题意: 给出许多城市,有***来炸城市,给出起点和终点,我们可以在城市中设置人口阻止***,每个城市的需要的价格不同。然后让我们求最小价格。就是一个简单的最小割。

因为给出的是城市的价格,但是最小割是割边,所以我们拆点即可。

这道题我当前弧优化跑的时间是不优化的10倍,很神奇。。。。。。

还有个zz的bug,就是我初始化 tot 写成0了。。。。。。。。

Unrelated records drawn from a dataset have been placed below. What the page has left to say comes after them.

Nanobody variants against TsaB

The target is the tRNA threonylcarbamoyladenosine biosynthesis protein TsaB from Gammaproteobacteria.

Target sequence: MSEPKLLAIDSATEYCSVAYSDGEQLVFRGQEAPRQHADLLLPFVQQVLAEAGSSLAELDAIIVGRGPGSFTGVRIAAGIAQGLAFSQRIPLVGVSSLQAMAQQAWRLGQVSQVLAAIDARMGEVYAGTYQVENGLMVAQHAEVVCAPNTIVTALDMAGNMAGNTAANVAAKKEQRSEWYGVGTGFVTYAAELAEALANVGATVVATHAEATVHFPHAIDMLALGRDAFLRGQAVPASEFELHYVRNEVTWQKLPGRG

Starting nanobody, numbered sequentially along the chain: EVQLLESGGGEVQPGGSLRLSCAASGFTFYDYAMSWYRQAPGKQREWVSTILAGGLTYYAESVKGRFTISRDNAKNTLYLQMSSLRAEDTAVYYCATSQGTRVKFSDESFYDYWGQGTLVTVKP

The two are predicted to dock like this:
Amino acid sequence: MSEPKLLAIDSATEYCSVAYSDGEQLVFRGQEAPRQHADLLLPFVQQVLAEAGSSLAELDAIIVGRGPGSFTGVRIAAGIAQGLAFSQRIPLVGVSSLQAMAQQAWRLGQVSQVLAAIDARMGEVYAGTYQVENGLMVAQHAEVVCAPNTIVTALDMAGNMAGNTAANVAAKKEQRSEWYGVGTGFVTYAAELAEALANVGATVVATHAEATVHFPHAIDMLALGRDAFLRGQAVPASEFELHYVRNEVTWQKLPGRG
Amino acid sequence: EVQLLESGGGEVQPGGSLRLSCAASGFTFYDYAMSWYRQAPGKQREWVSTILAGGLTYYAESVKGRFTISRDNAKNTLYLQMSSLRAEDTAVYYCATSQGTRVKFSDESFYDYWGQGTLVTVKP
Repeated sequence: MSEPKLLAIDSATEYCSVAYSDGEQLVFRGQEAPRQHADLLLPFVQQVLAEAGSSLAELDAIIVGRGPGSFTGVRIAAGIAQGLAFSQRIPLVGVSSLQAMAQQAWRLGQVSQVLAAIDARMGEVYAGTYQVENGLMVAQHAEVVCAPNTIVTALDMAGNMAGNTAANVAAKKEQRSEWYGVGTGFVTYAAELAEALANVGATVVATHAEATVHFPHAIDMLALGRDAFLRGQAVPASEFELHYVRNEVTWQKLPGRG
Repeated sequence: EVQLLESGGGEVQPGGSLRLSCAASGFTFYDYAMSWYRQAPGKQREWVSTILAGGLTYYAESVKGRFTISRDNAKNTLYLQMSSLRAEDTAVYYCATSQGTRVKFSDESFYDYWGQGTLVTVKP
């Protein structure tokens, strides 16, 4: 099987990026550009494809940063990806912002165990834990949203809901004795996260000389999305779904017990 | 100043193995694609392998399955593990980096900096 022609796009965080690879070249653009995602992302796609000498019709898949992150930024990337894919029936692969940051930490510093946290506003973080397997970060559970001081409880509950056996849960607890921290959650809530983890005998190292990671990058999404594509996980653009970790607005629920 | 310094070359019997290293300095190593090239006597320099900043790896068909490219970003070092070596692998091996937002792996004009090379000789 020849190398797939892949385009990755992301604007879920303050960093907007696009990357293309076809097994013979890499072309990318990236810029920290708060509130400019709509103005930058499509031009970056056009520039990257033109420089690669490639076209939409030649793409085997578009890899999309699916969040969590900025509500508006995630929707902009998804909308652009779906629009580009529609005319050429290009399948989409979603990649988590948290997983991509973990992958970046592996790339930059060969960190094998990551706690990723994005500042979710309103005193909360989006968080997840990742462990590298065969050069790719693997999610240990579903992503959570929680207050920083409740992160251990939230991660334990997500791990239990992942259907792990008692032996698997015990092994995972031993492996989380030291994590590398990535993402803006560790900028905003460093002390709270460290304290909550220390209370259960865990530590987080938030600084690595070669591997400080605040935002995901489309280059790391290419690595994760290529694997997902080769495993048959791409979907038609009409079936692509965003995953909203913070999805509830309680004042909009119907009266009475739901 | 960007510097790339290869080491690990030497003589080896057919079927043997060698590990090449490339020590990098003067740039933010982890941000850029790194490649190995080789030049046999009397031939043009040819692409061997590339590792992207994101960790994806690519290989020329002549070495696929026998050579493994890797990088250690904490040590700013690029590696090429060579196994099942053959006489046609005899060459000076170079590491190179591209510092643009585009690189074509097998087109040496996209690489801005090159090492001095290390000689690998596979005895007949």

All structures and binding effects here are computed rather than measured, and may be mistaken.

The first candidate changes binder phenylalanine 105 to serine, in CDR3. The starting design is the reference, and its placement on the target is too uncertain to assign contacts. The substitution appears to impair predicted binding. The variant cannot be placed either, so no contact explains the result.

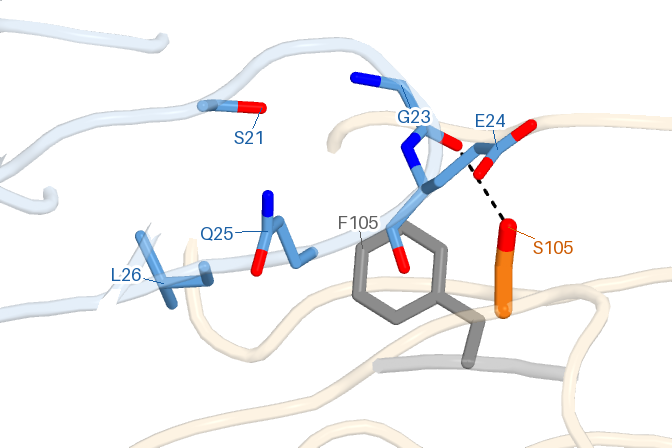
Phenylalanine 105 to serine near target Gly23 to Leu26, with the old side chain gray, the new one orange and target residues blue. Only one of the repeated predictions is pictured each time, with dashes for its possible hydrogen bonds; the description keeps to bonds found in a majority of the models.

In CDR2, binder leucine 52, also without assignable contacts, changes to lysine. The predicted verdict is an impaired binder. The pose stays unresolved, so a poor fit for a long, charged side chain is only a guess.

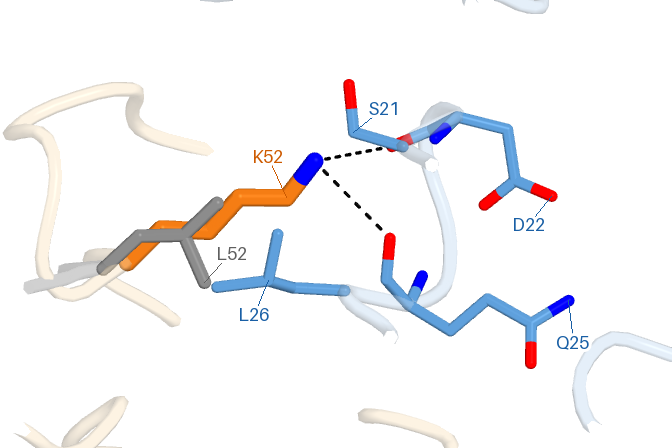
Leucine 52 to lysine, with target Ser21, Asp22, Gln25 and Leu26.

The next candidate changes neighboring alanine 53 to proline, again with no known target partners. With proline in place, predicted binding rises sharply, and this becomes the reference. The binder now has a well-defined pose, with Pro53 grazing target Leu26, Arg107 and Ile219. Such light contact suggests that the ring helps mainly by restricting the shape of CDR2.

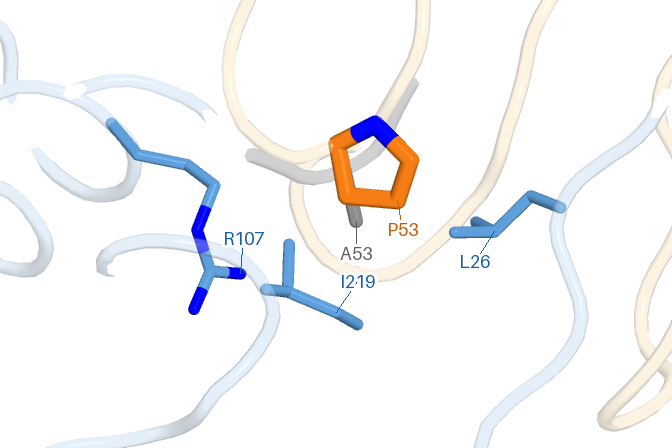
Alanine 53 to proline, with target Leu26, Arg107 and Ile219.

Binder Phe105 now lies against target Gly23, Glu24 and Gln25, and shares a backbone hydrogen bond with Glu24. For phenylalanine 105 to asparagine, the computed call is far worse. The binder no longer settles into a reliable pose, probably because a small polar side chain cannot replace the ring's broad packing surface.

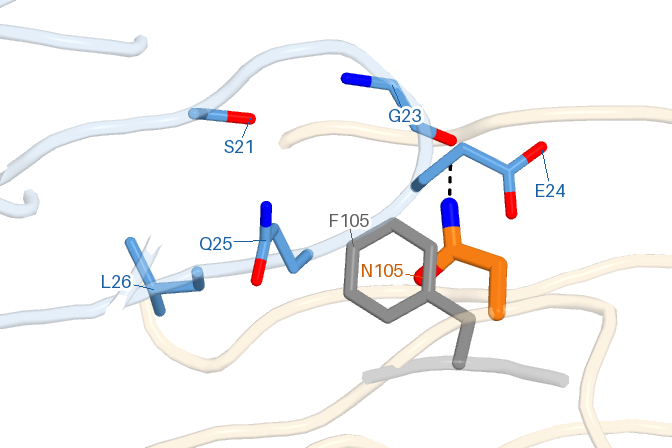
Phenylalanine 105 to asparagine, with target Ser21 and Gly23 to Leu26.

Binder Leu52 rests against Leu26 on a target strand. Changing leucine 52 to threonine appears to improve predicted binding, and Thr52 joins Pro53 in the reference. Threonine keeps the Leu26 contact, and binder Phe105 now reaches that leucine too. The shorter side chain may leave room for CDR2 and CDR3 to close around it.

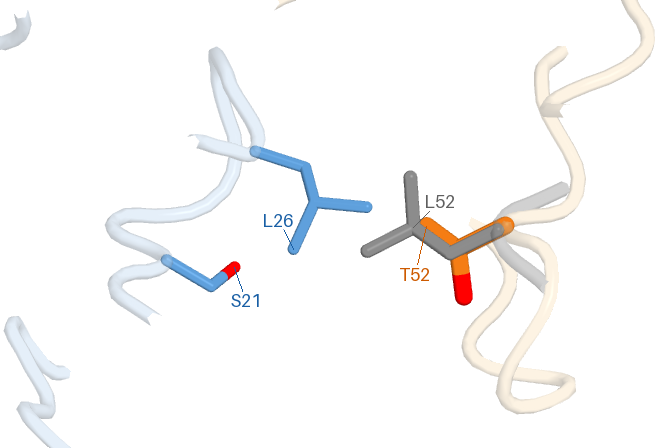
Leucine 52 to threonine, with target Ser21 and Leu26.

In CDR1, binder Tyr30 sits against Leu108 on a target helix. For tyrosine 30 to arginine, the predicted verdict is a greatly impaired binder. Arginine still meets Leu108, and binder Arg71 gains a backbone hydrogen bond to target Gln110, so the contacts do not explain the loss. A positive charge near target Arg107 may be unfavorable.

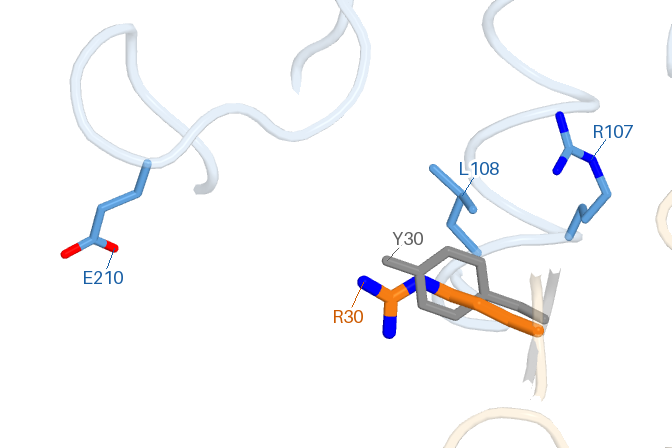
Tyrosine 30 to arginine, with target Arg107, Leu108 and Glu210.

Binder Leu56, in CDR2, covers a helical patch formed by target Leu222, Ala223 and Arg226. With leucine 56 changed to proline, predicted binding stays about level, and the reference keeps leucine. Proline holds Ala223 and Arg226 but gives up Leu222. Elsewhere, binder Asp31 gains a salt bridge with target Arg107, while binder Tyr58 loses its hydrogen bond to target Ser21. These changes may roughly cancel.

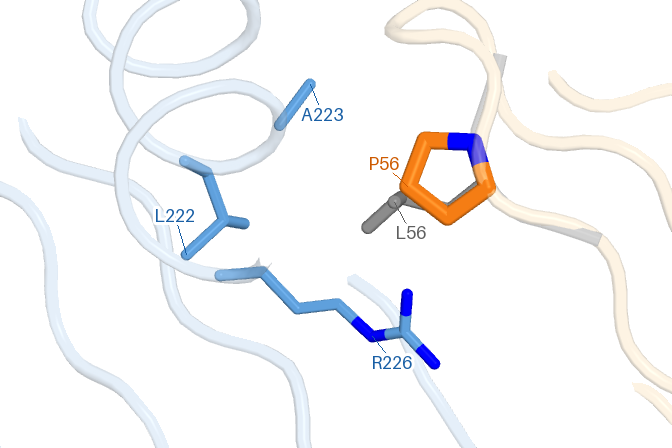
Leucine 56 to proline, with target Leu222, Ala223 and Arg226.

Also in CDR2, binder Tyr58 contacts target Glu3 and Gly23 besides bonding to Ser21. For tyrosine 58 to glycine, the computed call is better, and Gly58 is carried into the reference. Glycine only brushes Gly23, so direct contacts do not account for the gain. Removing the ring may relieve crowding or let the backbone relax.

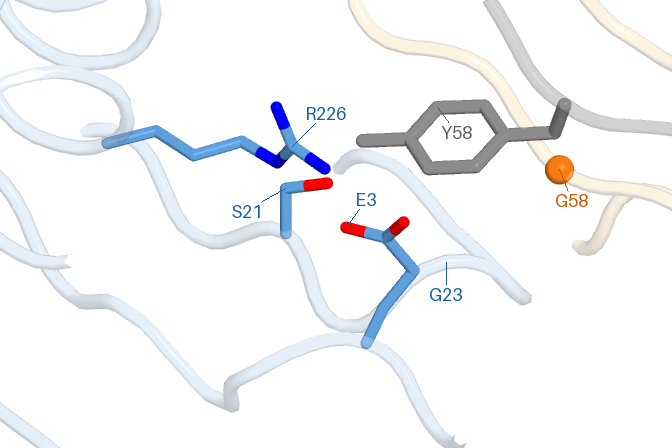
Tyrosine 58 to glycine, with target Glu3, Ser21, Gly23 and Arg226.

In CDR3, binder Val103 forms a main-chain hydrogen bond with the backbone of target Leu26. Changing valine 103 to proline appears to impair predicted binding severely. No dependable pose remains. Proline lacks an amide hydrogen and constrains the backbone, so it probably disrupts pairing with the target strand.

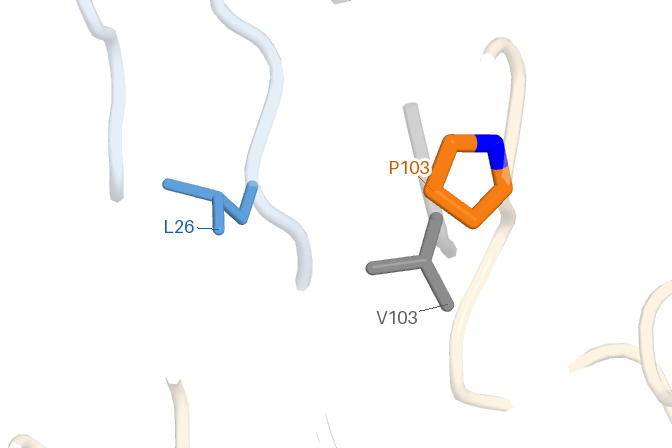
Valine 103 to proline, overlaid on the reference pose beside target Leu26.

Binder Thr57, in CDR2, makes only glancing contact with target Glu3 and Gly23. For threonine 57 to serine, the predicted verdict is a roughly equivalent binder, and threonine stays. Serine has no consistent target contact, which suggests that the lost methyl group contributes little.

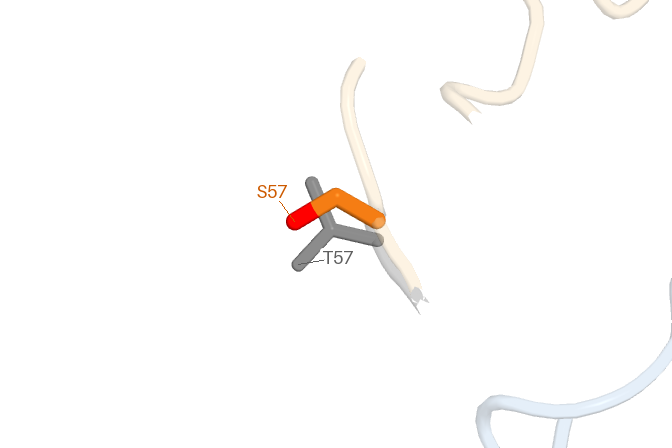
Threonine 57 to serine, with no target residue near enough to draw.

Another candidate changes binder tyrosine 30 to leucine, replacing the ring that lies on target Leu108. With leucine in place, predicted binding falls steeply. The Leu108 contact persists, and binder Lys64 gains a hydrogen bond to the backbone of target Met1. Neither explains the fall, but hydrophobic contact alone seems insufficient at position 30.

因为我们要得到反边所以要初始化为1

AC代码:

#pragma GCC optimize(2)
#include<bits/stdc++.h>
using namespace std;
const int N=1010,M=8e6+10;
const int inf=0x3f3f3f3f;
int n,m,s,t,h[N],cur[N];
int head[N],nex[M],to[M],w[M],tot=1;
inline void ade(int a,int b,int c){
	to[++tot]=b; w[tot]=c; nex[tot]=head[a]; head[a]=tot;
}
inline void add(int a,int b,int c){
	ade(a,b,c);	ade(b,a,0);
}
int bfs(){
	memset(h,0,sizeof h);	h[s]=1;	queue<int> q;	q.push(s);
	while(q.size()){
		int u=q.front();	q.pop();
		for(int i=head[u];i;i=nex[i]){
			if(w[i]&&!h[to[i]]){
				h[to[i]]=h[u]+1;	q.push(to[i]);
			}
		}
	}
	return h[t];
}
int dfs(int x,int f){
	if(x==t)	return f;
	int fl=0;
	for(int i=head[x];i&&f;i=nex[i]){
		if(w[i]&&h[to[i]]==h[x]+1){
			int mi=dfs(to[i],min(w[i],f));
			w[i]-=mi;	w[i^1]+=mi;	fl+=mi;	f-=mi;
		}
	}
	if(!fl)	h[x]=-1;
	return fl;
}
int dinic(){
	int res=0;
	while(bfs())	res+=dfs(s,inf);
	return res;
}
signed main(){
	while(~scanf("%d %d",&n,&m)){
		memset(head,0,sizeof head);	tot=1;
		scanf("%d %d",&s,&t);	t+=n;
		for(int i=1;i<=n;i++){
			int w;	scanf("%d",&w);	add(i,i+n,w);
		}
		while(m--){
			int a,b; scanf("%d %d",&a,&b);	add(a+n,b,inf);	add(b+n,a,inf);
		}
		printf("%d\n",dinic());
	}
	return 0;
}